A noturna como camuflagem: o ponto de partida
Começa com um pijama, um ritual quase sagrado. A sensação de acordar em um lugar desconhecido, envolta em seda, com o aroma do ar fresco – essa é a primeira dose de liberdade. Mas o pijama não é o fim da linha; ele transcende para o dia a dia, um símbolo de conforto e aventura.
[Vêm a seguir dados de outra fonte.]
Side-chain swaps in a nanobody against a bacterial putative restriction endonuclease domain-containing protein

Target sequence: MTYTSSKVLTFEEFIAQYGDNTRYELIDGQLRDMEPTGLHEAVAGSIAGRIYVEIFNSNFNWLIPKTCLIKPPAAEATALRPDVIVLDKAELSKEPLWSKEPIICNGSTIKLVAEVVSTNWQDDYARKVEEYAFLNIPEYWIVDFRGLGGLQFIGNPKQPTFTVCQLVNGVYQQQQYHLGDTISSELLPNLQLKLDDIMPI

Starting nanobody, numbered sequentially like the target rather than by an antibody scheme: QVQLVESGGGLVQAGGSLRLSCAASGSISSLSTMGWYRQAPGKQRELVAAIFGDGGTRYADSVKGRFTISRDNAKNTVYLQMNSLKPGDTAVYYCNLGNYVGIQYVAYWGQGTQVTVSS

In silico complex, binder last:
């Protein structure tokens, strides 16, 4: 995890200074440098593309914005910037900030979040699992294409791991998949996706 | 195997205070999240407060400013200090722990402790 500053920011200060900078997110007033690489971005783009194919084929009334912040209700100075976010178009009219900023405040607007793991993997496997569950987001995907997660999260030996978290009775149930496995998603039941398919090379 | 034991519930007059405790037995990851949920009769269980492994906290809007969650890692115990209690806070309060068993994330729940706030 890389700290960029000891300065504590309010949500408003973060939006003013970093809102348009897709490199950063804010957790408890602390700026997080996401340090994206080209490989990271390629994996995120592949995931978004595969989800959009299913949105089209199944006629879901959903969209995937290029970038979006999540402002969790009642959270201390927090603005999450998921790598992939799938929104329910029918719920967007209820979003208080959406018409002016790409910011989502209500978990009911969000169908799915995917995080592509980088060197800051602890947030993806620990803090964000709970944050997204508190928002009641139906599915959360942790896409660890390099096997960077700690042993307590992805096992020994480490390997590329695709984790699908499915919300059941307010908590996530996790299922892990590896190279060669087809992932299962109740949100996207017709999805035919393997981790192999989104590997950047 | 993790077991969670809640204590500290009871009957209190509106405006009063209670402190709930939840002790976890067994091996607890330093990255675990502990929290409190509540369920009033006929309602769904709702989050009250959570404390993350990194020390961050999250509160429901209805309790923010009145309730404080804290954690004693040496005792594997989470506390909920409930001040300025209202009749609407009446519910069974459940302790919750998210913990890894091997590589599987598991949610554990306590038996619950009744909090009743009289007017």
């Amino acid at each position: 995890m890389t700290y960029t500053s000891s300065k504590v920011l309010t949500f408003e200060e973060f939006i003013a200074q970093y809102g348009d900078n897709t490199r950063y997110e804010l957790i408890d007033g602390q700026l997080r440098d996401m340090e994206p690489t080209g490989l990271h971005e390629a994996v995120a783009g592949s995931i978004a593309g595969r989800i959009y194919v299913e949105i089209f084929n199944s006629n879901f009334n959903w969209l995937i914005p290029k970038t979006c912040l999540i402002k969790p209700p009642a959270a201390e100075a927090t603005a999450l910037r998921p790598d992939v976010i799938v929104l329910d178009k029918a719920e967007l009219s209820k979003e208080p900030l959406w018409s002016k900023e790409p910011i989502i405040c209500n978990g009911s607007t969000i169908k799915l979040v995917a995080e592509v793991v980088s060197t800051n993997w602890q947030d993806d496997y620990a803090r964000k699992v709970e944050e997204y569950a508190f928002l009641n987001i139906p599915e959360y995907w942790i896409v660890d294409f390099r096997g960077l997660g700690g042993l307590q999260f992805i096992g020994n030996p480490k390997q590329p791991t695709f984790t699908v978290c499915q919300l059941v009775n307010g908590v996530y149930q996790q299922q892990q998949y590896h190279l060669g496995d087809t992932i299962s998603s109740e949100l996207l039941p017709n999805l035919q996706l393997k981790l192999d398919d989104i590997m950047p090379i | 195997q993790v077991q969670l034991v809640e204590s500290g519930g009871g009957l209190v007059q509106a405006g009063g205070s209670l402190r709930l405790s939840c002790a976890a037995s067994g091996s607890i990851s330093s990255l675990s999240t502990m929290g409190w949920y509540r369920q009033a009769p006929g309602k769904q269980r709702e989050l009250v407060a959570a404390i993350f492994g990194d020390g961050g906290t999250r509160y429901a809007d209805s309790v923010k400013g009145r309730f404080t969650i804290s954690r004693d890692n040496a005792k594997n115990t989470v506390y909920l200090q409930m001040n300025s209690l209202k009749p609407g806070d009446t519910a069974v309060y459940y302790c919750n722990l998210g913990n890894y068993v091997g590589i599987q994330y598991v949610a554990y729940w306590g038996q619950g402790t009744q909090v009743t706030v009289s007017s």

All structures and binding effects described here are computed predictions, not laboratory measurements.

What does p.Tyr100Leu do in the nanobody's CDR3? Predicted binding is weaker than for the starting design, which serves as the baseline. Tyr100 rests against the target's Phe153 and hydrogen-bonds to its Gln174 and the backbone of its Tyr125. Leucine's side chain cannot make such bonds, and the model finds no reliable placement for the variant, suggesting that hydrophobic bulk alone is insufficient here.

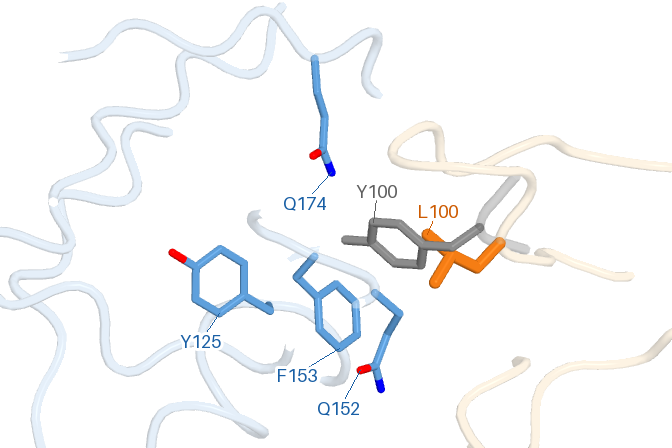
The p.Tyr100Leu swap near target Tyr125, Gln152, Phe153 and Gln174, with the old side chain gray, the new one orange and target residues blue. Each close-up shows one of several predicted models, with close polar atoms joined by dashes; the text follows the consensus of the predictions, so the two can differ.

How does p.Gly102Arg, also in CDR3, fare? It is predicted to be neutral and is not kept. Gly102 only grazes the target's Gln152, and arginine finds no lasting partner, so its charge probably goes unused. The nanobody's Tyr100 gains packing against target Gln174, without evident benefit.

Um capsule wardrobe sem segredos
A coleção de viagem de Salter é construída em torno de cores e texturas. Tons neutros – bege, preto, branco – são a base, pontuados por toques de rosa vibrante. As peças são leves, respiráveis e versáteis, adaptando-se a diferentes climas e ocasiões. A Patagonia Duffel, fiel companheira de décadas, é um testemunho da durabilidade e da praticidade.

Detalhes que fazem a diferença
Os sapatos Aeyde Delfina, com suas elegantes flats de camurça, são indispensáveis. Os acessórios, especialmente os scrunchies de seda Salter House e os clipes C.O. Bigelow, elevam qualquer look, conferindo um toque de sofisticação discreta. A escolha das peças reflete um olhar atento à estética e ao conforto – um equilíbrio delicado entre o luxo e a praticidade.
A filosofia por trás do closet de viagem
“Eu tendemos a embalar por esquema de cores, com uma ideia clara de como combinar as coisas”, explica Salter. “E sapatos que combinem com tudo.” Mais do que uma coleção de roupas, é uma declaração de estilo pessoal, uma expressão da individualidade que se manifesta em cada peça. É sobre se sentir bem, confiante e elegante, onde quer que a vida a leve.
Um convite à desordem consciente
A viagem de Salter não é sobre seguir regras ou padrões. É sobre abraçar a liberdade, a espontaneidade e a beleza encontrada na imperfeição. É sobre se permitir ser vista, ser sentida, ser livre – tudo isso, com um pijama e um sorriso no rosto.